I’m Gina Bongiovi, and I’m a lawyer who works with start-ups and small businesses. And in this video, I’m going to talk about the myth of forming an S Corp. I have a lot of clients that come to me or they call me and they say I want to form an S Corp. It’s kind of a technicality, but that’s not exactly possible. And let me explain why.

First of all, the IRS allows entities like LLCs or corporations to elect be taxed certain ways. So basically there are two different worlds–you have a legal world over here where you choose your entity, your full proprietorship, general partnership, limited partnership, LLC, corporation, and then on this side, then you have the opportunity to choose how you want your entity to be taxed. But first you have to form an entity so most of the entities I deal with are either LLCs or corporations.

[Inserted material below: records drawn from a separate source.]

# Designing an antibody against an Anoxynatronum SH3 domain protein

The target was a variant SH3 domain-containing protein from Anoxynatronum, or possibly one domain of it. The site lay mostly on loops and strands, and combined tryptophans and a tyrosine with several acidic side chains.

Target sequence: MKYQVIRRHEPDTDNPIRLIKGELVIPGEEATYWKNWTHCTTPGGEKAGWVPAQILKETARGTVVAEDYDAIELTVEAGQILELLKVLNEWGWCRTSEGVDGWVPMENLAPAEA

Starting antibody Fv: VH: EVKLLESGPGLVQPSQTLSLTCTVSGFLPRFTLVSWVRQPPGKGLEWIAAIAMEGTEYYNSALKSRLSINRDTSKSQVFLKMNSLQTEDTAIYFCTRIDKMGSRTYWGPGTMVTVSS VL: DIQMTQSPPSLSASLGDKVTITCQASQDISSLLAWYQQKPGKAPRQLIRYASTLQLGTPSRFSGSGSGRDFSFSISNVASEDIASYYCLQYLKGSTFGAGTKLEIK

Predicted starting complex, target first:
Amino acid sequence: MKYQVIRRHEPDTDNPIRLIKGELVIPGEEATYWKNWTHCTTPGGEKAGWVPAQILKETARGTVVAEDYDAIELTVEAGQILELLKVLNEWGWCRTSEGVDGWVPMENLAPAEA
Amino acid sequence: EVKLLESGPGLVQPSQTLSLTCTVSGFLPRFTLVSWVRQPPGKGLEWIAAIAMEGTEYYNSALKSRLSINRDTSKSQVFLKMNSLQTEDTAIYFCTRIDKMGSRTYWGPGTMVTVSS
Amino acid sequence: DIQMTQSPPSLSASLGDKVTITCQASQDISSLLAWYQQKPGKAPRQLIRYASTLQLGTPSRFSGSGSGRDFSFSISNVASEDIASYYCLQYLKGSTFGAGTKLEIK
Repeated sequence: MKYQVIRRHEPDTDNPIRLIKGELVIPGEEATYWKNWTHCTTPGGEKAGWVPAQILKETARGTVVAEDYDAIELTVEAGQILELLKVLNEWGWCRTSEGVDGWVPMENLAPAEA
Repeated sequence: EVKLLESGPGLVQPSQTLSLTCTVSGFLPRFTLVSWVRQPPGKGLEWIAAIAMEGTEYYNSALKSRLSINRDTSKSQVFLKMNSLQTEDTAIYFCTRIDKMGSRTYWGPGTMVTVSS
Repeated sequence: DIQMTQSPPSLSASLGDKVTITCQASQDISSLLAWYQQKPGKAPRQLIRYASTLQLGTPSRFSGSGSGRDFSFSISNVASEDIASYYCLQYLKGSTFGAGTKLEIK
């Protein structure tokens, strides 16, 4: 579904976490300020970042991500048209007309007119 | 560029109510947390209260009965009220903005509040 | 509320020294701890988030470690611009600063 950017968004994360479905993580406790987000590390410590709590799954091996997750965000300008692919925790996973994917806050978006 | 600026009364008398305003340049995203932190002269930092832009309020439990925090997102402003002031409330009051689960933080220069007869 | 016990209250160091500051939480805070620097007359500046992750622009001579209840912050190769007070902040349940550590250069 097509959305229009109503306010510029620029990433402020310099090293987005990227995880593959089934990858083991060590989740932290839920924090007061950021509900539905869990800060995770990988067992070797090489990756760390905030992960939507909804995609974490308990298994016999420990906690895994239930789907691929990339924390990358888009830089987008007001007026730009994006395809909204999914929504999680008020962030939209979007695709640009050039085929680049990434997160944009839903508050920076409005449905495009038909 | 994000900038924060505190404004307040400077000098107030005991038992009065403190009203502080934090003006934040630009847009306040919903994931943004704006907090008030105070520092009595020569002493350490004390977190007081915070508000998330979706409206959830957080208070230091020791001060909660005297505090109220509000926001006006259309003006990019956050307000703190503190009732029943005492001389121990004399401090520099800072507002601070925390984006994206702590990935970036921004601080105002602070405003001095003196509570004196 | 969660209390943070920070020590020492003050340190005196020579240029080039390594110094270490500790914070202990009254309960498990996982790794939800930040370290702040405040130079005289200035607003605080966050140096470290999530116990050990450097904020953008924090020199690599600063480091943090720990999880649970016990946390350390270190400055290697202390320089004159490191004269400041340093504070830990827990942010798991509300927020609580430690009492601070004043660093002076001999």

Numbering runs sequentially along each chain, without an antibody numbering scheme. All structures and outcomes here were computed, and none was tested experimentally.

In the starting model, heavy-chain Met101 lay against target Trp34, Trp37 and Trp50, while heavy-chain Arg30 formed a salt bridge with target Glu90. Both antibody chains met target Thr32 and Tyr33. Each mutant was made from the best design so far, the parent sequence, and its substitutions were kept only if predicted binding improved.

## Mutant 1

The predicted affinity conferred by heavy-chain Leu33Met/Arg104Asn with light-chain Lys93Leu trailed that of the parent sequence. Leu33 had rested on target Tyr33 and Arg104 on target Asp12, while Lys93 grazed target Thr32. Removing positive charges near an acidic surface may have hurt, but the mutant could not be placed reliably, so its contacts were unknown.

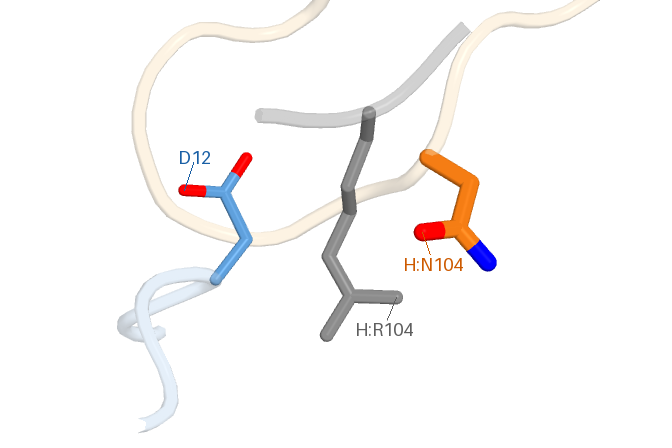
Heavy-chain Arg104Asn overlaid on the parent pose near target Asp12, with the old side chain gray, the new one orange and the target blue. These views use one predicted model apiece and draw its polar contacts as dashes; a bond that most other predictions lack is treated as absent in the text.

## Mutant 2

So if you choose an LLC or corporation, you form it at a state level, you get your EIN, which is your employer identification number. It’s kind of like your social security number for your business so you don’t have to use your own social security number. Then you have the opportunity with the IRS to determine how you want your entity to be taxed.

So for instance, if you form an LLC, you have four options. You can have your LLC taxed as a disregarded entity, which is essentially the same as a sole proprietorship. You can have it taxed like a partnership, you can have it taxed like a subchapter S corporation or S corp for short, or you can have it taxed as a C corporation. If you form a corporation, then you only have the option of choosing between a S corporation and a C corporation.

Now depending or when you make this decision depends on how much money you’re making that year. Even though I’m not a CPA, I’ve heard through the grapevine, many CPAs say that when you’re making about $50,000 a year, it makes sense to have your entity be taxed as S corp. So if you have an LLC that’s currently being taxed as either a partnership or a sole proprietorship or disregarded entity, then once you start to make $50,000 a year, then you can be the S corp.

The catch with the S corp is, because there’s always a catch, it is the IRS after all, the catch with the S corp is that you have to put, as an owner, you put yourself on a salary and then you have to pay the payroll taxes and unemployment insurance and everything that comes with hiring an employee, so you make yourself an employee of the business. And that’s why they say you should be making at least $50,000 a year so that the deductions you can enjoy offset the expenses that you pay, either payroll service or something to pay those taxes.